June 8th, 2023
I am not God, but I do spend a whole lot of damn time creating life.
Sometimes I’m constructing the lives of animals, or inventing superheroes with superreal problems, or dreaming up a boy who feels more alive when he sleeps, or designing the future on a planet that never thaws.
So where does that big bang originate?
For Cold World, I have Stephen Hawking to thank.
Some writers use too many words to tell stories that need far less; Hawking can write a sentence that can create a universe.
I always tell people who want to write to read, and to read about things that they don’t know much about, outside their comfort zone. I love and regularly read comic books, graphic novels and anything Star Wars for my personal enjoyment, but I also read a lot of books, essays and articles on science, history, writing, comedy, the environment, philosophy, spirituality and even things like gossip columns and critic reviews.
Anything to give me a longer, wider perspective on life and humanity, and a bigger creative sandbox to play in.
I had read Hawking’s A Brief History of Time and loved it, and wanted to read something of his that isn’t as well-known. Brief Answers to the Big Questions was highly recommended, and I sat down to read it two winters ago; the ideas inside gave me the raw ingredients I needed to grow a future that was both plausible and thematically rich.
I am not the smartest boy. I am really not. Science-fiction is a genre I adore, but realistically building a world using current and potential science had been terrifying to me — until I read Hawking, who makes tomorrow feel accessible.
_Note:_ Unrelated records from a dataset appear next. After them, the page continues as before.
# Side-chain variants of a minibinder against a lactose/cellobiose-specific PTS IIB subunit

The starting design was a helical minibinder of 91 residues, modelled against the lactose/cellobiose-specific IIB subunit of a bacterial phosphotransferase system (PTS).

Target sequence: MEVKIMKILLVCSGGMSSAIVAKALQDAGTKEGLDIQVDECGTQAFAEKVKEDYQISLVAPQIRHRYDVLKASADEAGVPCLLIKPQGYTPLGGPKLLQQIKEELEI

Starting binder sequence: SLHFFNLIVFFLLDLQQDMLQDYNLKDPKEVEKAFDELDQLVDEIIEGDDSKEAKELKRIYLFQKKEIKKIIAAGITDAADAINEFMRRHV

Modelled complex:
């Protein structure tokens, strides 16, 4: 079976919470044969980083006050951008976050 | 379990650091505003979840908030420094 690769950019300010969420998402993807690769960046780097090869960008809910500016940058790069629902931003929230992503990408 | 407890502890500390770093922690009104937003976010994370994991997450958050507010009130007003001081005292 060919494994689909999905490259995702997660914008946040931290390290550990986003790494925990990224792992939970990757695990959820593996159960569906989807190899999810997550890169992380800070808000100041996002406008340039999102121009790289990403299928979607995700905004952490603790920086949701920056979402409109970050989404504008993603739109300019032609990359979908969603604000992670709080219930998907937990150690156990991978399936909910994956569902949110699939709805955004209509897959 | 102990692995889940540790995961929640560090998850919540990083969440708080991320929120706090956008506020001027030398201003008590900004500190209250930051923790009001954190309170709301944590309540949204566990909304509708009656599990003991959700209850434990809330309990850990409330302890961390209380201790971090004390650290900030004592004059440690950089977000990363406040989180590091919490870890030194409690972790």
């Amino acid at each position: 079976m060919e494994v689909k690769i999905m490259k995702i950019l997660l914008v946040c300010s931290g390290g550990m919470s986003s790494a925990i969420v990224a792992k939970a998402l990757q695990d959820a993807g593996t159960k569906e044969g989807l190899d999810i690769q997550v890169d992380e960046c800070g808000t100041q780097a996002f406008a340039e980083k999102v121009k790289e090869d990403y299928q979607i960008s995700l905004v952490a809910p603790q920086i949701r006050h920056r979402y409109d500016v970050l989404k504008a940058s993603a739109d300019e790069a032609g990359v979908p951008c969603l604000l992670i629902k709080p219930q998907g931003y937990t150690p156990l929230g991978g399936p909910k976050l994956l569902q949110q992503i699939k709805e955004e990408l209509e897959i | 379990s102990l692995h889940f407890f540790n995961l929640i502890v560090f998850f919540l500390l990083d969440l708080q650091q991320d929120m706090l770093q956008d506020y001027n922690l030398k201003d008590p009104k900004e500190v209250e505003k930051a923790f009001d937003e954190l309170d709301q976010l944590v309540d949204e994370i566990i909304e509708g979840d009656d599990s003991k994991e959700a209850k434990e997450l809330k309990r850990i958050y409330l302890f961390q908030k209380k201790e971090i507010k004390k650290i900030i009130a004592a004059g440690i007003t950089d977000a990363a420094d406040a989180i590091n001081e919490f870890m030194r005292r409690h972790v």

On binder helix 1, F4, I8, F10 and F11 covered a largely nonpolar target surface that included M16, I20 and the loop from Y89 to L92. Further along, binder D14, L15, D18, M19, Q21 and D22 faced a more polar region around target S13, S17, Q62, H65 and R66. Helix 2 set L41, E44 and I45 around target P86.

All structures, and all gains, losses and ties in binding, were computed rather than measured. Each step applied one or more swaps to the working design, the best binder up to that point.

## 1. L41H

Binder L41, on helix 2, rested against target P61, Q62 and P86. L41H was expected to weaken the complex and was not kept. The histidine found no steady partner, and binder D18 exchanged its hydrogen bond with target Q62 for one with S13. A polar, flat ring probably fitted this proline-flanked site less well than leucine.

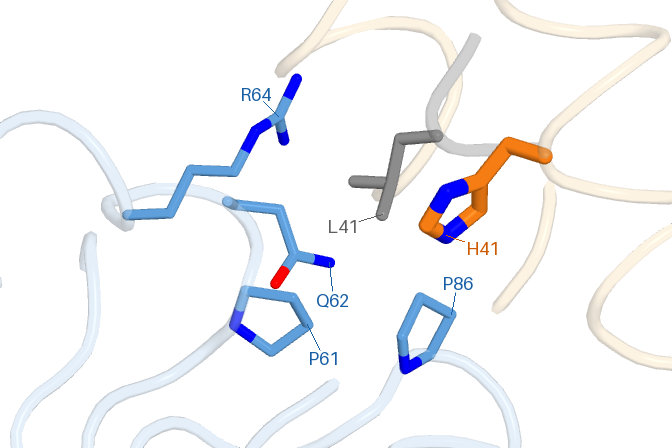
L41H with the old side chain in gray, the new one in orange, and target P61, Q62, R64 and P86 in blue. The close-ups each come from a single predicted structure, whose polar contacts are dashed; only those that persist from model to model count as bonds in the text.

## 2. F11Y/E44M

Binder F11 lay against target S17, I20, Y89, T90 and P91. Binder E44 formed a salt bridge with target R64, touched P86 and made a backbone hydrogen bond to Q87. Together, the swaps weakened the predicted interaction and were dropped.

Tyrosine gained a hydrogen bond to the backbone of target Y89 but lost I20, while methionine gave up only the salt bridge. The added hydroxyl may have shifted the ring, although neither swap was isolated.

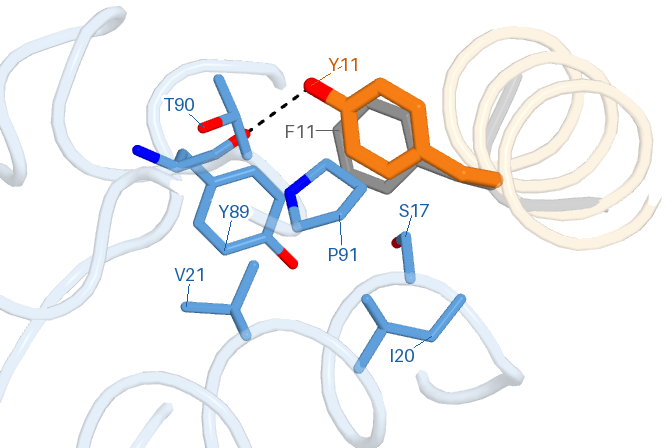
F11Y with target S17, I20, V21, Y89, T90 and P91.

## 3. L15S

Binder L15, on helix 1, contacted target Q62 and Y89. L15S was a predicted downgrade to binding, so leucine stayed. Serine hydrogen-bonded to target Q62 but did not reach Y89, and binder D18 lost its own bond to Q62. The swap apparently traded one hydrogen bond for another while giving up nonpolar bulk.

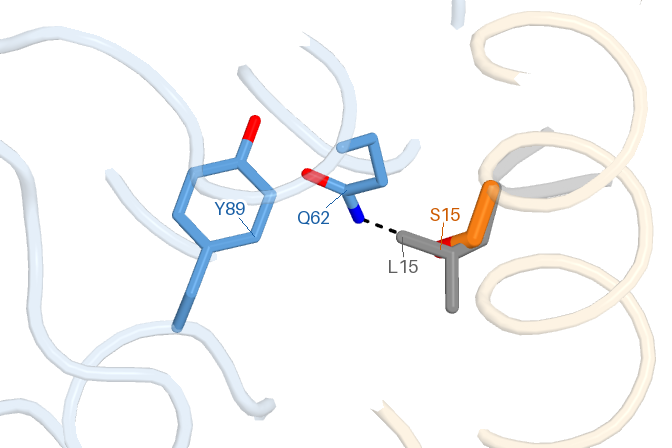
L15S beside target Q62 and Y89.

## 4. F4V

A lot of the real science in Cold World owes him a massive debt.
(I’m also a huge Brian Greene fan if you’re into reading friendly, accessible science.)
Cold World isn’t about the science, though; I knew what I really wanted to talk about.
But I wanted to construct it on a solid base of real stuff, to borrow some of the magic Hawking used on me, to write sentences that could create universes in someone else’s mind.